Колдун и скачущий котёл
Переводчик — Dariana Black, корректор — Анориэль

Сказки барда Бидля. Колдун и скачущий котел
Жил-был добрый старый волшебник. Он использовал свою магию щедро и мудро на пользу соседям. Вместо того, чтобы раскрыть истиный источник своей силы, он делал вид, что его зелья, антидоты и чары выскакивали готовыми из маленького котелка, который он называл своим счастливым кухонным котлом. За много миль приходили к нему люди со своими заботами, и волшебник был рад помешать в котле и всё поправить.

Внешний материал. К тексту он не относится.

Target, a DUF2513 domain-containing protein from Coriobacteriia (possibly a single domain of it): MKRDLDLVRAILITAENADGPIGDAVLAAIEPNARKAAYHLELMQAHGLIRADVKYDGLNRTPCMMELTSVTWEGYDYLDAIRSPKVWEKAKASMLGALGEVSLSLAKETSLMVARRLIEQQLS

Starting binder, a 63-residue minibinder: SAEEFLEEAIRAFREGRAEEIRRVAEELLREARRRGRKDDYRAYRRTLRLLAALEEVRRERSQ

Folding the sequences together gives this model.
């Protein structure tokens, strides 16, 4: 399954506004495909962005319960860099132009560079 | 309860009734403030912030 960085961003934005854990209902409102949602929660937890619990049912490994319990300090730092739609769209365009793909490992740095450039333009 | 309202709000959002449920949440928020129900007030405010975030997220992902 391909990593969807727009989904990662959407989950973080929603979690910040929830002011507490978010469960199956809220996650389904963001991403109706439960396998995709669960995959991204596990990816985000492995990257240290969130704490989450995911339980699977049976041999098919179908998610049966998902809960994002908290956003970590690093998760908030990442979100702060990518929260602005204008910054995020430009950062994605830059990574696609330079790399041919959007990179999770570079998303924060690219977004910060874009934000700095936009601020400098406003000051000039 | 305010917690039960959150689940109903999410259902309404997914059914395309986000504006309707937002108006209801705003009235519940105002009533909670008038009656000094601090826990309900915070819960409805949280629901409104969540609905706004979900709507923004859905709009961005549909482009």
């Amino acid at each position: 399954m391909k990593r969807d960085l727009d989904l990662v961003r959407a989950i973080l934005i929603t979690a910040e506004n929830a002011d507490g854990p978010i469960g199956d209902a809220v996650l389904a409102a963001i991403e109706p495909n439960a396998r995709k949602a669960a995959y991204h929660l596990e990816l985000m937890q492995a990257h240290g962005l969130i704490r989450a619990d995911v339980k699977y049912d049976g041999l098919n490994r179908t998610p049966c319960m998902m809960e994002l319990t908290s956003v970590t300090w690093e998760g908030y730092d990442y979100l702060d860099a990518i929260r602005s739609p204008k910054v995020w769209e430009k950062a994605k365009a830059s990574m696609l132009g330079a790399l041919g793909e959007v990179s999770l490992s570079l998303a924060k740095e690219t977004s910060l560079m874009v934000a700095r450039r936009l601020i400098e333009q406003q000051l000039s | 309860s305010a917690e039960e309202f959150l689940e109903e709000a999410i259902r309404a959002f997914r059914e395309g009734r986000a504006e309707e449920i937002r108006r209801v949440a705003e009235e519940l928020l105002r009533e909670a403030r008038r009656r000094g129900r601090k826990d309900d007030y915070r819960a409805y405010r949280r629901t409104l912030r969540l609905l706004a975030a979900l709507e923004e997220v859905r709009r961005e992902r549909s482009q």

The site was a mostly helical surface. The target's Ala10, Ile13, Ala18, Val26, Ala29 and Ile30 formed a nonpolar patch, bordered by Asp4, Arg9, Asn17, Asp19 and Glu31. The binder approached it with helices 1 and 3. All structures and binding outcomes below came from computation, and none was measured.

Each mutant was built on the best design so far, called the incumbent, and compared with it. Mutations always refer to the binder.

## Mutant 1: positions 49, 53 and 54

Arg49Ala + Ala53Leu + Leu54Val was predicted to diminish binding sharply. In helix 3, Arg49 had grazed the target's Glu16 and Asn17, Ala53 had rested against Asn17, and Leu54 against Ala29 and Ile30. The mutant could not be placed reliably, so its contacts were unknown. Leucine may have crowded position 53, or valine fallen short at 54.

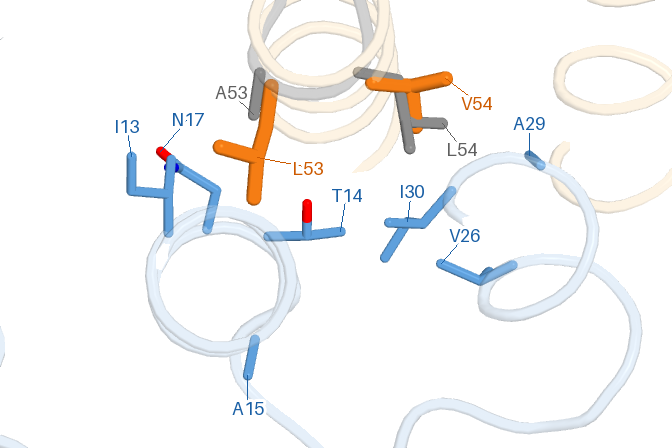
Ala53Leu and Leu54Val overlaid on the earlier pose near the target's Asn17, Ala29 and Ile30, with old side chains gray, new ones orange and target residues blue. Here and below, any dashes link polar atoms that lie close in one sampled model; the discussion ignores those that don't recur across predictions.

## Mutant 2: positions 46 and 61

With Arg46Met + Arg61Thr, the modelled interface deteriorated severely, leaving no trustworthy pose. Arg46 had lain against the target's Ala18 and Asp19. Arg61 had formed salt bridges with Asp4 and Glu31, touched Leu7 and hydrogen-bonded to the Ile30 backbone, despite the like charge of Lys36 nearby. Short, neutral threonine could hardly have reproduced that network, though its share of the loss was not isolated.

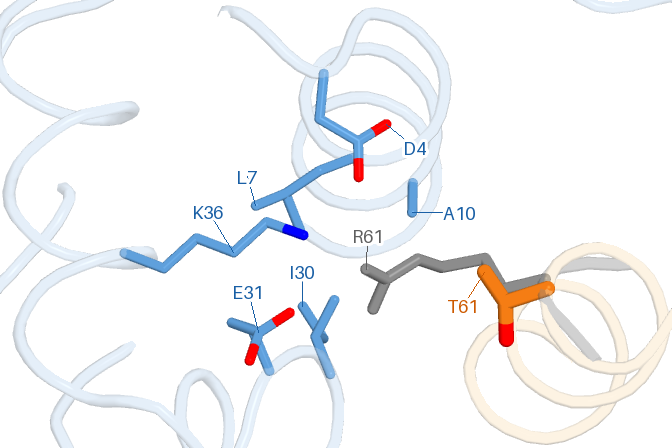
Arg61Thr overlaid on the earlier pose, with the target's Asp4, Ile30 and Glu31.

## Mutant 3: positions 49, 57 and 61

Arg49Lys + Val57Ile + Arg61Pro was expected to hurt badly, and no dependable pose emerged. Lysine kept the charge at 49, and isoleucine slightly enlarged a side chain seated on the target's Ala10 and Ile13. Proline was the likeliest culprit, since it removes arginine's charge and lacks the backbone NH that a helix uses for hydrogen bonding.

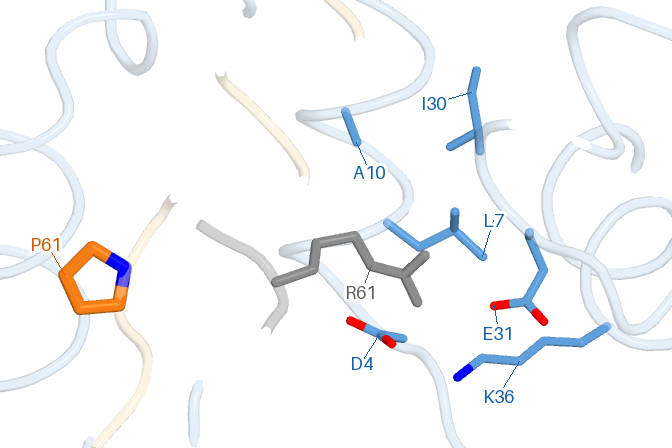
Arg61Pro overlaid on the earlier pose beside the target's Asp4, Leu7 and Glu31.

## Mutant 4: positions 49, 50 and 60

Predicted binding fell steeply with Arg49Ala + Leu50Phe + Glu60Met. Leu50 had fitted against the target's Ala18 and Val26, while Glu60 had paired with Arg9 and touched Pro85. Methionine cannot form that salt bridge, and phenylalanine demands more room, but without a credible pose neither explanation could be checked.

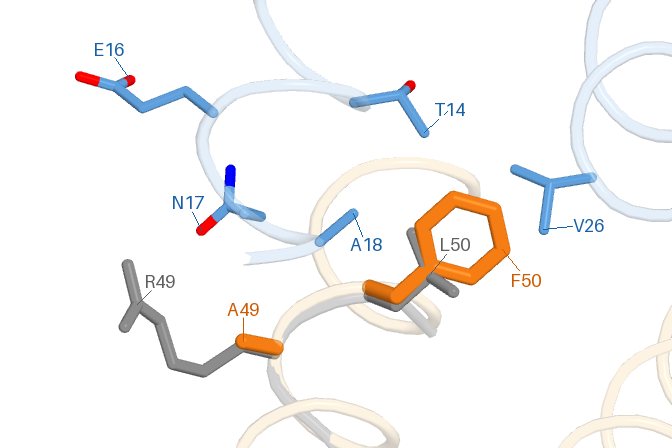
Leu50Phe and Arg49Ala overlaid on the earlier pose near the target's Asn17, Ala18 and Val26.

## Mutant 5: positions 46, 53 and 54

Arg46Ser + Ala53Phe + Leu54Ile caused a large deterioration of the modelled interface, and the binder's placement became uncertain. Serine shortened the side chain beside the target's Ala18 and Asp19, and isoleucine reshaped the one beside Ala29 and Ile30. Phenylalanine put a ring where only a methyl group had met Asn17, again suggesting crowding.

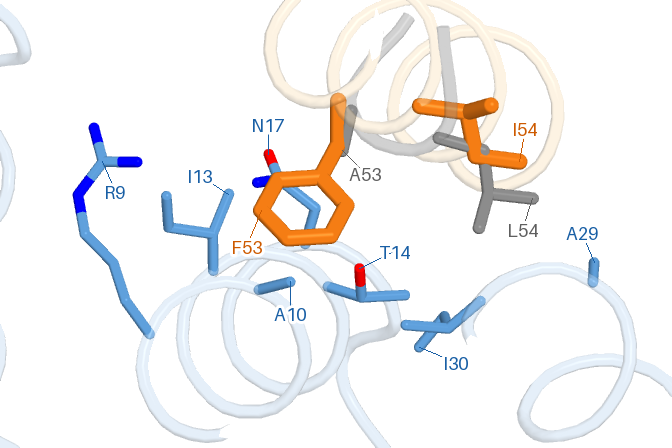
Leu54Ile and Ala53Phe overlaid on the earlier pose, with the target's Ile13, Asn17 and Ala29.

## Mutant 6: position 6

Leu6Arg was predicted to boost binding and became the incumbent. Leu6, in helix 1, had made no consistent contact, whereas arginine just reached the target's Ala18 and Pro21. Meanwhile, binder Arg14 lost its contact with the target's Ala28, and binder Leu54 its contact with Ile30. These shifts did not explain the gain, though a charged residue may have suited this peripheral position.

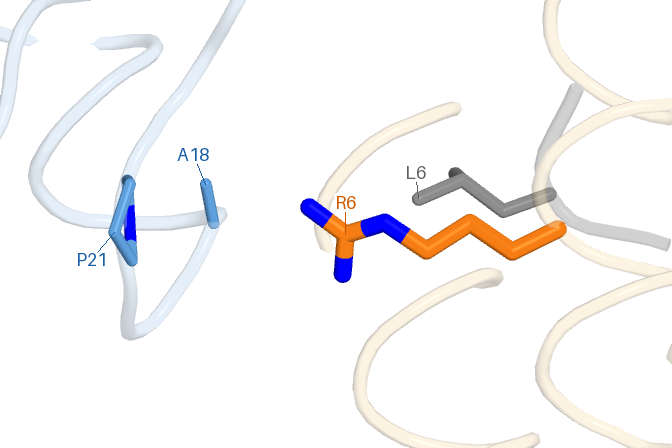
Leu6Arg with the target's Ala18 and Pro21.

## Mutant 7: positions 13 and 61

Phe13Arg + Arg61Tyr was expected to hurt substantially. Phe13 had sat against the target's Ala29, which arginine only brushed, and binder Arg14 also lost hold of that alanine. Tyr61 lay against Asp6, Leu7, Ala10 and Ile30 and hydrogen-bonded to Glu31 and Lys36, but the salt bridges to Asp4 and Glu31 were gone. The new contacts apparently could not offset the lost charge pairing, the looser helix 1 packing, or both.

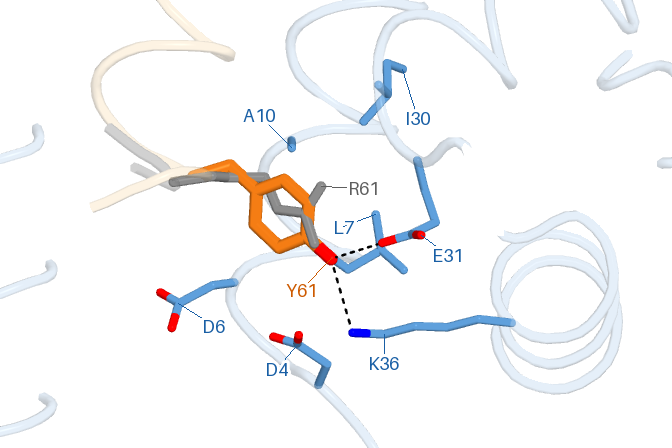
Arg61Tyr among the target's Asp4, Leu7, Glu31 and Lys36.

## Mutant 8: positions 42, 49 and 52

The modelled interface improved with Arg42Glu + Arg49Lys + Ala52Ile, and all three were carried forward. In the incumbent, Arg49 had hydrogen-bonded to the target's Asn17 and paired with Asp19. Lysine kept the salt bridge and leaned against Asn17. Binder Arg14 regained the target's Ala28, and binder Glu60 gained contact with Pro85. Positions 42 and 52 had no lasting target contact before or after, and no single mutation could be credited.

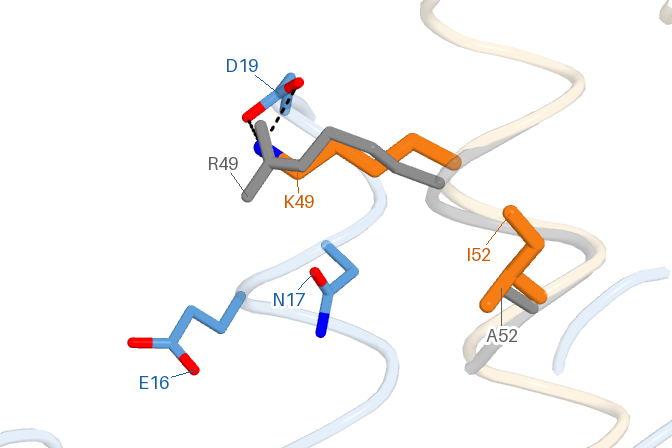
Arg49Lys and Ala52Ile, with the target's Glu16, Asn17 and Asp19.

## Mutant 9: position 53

Весьма уважаемый волшебник дожил до преклонного возраста и умер, оставив всё наследство своему единственному сыну. Его сын сильно отличался характером от своего благородного отца. Те, кто не мог пользоваться магией, по мнению сына, ничего не стоили, и он часто ссорился с отцом из-за его привычки разбрасываться магией ради помощи соседям.

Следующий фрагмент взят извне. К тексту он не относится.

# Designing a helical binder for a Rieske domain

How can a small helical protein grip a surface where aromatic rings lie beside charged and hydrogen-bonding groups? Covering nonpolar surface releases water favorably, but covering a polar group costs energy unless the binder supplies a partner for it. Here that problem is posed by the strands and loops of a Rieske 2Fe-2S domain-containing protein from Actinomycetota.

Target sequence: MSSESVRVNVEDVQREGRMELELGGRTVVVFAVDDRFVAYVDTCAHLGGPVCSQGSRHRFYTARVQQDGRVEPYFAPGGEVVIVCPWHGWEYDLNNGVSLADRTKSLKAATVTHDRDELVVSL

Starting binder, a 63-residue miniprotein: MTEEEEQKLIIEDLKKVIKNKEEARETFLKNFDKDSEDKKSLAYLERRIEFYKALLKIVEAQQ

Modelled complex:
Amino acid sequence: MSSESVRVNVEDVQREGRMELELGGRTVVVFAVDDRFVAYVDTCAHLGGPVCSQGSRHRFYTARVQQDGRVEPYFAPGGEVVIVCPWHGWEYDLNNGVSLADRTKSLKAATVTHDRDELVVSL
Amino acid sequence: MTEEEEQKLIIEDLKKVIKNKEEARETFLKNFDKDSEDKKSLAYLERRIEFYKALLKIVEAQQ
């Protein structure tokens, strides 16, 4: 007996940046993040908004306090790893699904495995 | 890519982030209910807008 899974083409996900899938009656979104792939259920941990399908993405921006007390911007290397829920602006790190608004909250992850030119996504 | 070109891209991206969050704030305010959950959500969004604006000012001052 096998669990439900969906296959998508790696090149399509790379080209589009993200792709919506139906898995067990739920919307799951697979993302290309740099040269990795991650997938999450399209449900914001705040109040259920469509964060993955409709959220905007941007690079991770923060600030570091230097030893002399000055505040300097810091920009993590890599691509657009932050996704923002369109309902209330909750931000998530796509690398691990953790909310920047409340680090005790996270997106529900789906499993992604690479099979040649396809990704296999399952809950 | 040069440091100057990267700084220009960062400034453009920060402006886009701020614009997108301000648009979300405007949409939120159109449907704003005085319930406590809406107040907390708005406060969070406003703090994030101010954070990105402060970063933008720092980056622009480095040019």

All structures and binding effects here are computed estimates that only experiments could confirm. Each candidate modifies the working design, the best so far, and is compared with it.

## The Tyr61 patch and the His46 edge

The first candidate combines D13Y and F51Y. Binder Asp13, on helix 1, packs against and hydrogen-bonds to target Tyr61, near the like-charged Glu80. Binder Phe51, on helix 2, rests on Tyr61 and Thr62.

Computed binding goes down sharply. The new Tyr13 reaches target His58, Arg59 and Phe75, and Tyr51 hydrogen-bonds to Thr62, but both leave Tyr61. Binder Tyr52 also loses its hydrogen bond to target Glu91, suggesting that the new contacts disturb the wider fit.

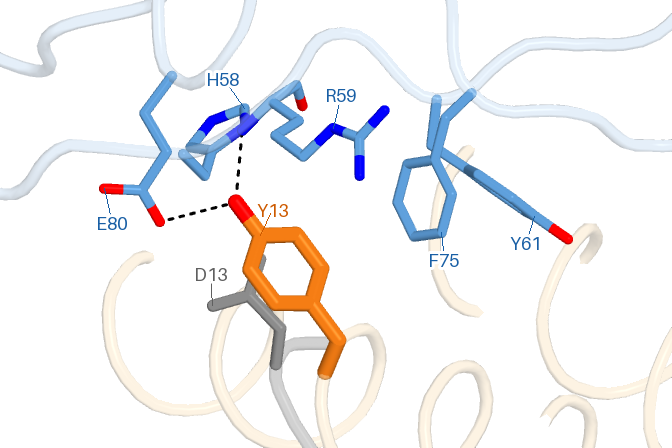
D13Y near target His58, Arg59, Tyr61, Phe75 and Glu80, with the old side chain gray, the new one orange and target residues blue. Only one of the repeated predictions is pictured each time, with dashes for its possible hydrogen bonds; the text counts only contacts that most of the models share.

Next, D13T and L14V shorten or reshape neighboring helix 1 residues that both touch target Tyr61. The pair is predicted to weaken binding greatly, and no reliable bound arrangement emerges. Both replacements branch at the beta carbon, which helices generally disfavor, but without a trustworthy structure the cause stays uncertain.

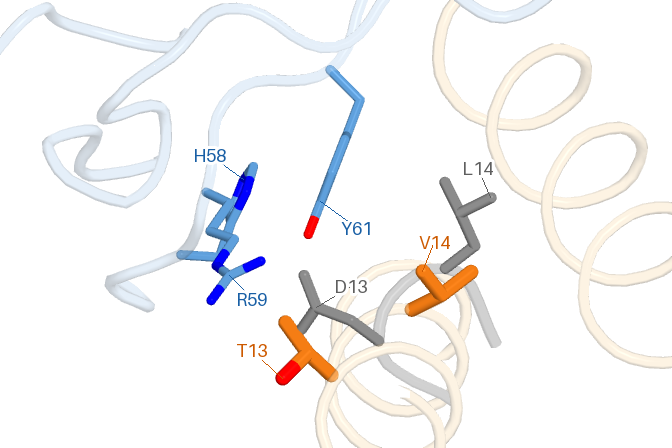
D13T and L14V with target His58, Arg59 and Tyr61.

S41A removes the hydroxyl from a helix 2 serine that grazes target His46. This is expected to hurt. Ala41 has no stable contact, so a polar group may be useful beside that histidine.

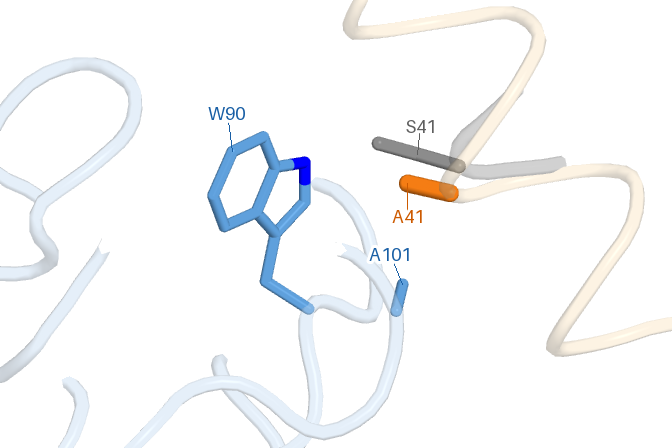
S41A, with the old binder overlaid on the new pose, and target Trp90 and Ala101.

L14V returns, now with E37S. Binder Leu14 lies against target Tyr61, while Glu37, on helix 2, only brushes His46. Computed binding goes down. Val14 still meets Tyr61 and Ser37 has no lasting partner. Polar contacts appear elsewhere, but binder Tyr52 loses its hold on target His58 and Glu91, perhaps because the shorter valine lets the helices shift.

После смерти отца сын нашёл в старом кухонном котле спрятаннный маленький свёрток со своим именем. Он открыл его, надеясь найти там золото, но обнаружил вместо этого мягкую, толстую тапочку, слишком маленькую, чтобы носить, и без пары. Внутри тапочки лежал Кусочек пергамента со следующими словами: «В тщетной надежде, сын мой, что это тебе никогда не понадобится».

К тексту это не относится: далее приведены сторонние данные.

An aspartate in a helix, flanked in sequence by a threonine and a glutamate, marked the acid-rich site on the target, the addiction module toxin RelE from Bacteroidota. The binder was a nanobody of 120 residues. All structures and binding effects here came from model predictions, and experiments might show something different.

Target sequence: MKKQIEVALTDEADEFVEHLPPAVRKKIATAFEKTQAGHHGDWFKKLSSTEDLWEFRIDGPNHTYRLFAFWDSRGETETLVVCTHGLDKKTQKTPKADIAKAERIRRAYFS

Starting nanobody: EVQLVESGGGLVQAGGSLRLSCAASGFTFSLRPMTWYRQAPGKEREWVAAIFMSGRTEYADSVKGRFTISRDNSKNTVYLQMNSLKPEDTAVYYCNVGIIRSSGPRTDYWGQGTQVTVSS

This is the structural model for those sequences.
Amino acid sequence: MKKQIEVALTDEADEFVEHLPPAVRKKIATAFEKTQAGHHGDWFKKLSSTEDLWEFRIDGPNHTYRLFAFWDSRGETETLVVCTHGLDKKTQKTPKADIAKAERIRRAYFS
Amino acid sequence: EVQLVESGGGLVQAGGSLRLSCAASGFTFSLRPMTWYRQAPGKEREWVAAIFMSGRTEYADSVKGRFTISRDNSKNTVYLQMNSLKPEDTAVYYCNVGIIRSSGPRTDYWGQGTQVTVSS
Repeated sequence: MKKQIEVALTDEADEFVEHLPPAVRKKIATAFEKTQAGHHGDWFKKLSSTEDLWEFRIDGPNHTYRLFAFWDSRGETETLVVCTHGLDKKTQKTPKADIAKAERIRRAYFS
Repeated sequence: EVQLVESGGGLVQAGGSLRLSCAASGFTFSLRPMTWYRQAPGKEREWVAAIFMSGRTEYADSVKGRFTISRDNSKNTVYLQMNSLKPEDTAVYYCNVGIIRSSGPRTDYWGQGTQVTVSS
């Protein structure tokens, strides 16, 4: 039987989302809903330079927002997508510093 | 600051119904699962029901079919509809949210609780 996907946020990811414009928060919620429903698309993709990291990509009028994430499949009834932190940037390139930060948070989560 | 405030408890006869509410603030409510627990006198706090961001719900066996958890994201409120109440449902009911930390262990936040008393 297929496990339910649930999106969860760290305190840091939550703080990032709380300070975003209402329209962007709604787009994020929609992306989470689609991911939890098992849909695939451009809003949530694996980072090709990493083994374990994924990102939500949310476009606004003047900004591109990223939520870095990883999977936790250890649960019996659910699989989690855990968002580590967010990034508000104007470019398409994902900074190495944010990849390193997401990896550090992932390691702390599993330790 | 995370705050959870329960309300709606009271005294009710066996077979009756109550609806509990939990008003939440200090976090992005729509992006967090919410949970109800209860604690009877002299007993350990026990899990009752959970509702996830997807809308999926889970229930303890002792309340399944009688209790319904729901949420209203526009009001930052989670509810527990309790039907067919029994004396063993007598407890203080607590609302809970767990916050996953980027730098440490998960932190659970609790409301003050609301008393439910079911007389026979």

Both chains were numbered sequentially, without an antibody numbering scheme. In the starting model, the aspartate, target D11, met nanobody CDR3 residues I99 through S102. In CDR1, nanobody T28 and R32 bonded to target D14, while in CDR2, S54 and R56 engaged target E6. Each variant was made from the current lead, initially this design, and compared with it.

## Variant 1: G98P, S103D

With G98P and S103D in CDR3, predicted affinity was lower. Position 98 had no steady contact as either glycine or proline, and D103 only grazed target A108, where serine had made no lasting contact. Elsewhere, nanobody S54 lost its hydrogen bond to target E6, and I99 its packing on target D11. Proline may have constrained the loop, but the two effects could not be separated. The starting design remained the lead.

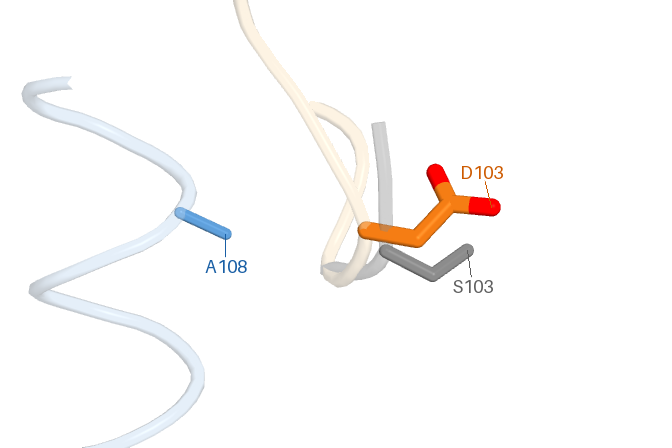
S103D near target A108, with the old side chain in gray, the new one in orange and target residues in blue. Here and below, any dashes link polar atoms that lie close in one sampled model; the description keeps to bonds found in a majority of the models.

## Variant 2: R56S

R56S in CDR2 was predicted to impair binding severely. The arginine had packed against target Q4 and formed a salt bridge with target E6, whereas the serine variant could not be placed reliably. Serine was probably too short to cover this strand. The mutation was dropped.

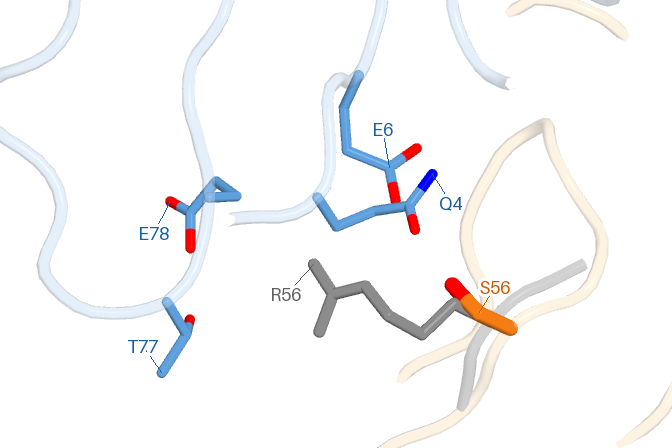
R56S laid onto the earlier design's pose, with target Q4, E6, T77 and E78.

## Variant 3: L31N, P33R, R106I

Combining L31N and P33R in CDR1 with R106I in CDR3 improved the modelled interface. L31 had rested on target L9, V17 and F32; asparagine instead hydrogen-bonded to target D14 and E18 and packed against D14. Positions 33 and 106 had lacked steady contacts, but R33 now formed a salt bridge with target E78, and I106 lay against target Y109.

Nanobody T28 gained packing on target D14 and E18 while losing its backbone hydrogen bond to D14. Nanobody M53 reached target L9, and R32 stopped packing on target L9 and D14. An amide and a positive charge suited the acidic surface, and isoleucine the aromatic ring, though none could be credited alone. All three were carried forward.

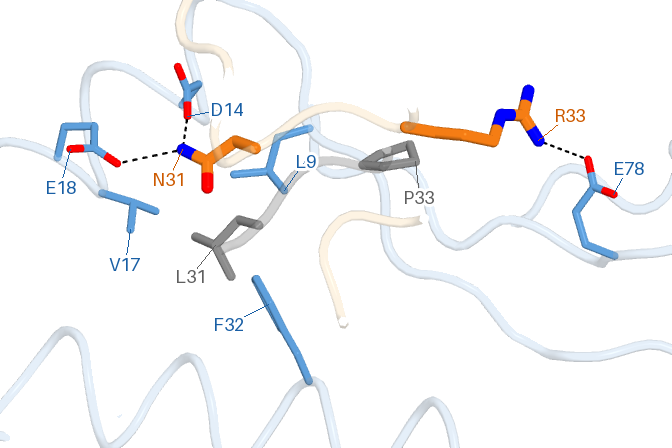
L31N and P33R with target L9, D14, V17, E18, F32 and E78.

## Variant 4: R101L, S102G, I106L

Сын проклял помрачившийся с возрастом разум отца и бросил тапку обратно в котёл, решив впредь использовать его в качестве мусорного ведра.
В тот же вечер в его входную дверь постучала крестьянка.
— Моя внучка страдает от бородавок, сэр, — сказала она ему, — Ваш отец готовил особые припарки в том старом кухонном котле...
— Убирайся! — закричал сын. — Какое мне дело до бородавок твоего отродья?
И он захлопнул дверь прямо перед носом старухи.
Из кухни тут же раздался звон и грохот. Волшебник засветил свою палочку и открыл дверь. И за ней, к своему удивлению, увидел старый кухонный вотёл своего отца. Тот отрастил одну медную ногу и скакал на месте, издавая ужасающий шум, ударяясь о плиты пола. Изумленный волшебник приблизился к нему, но тут же поспешно отшатнулся, когда увидел, что вся поверхность котла покрылась бородавками.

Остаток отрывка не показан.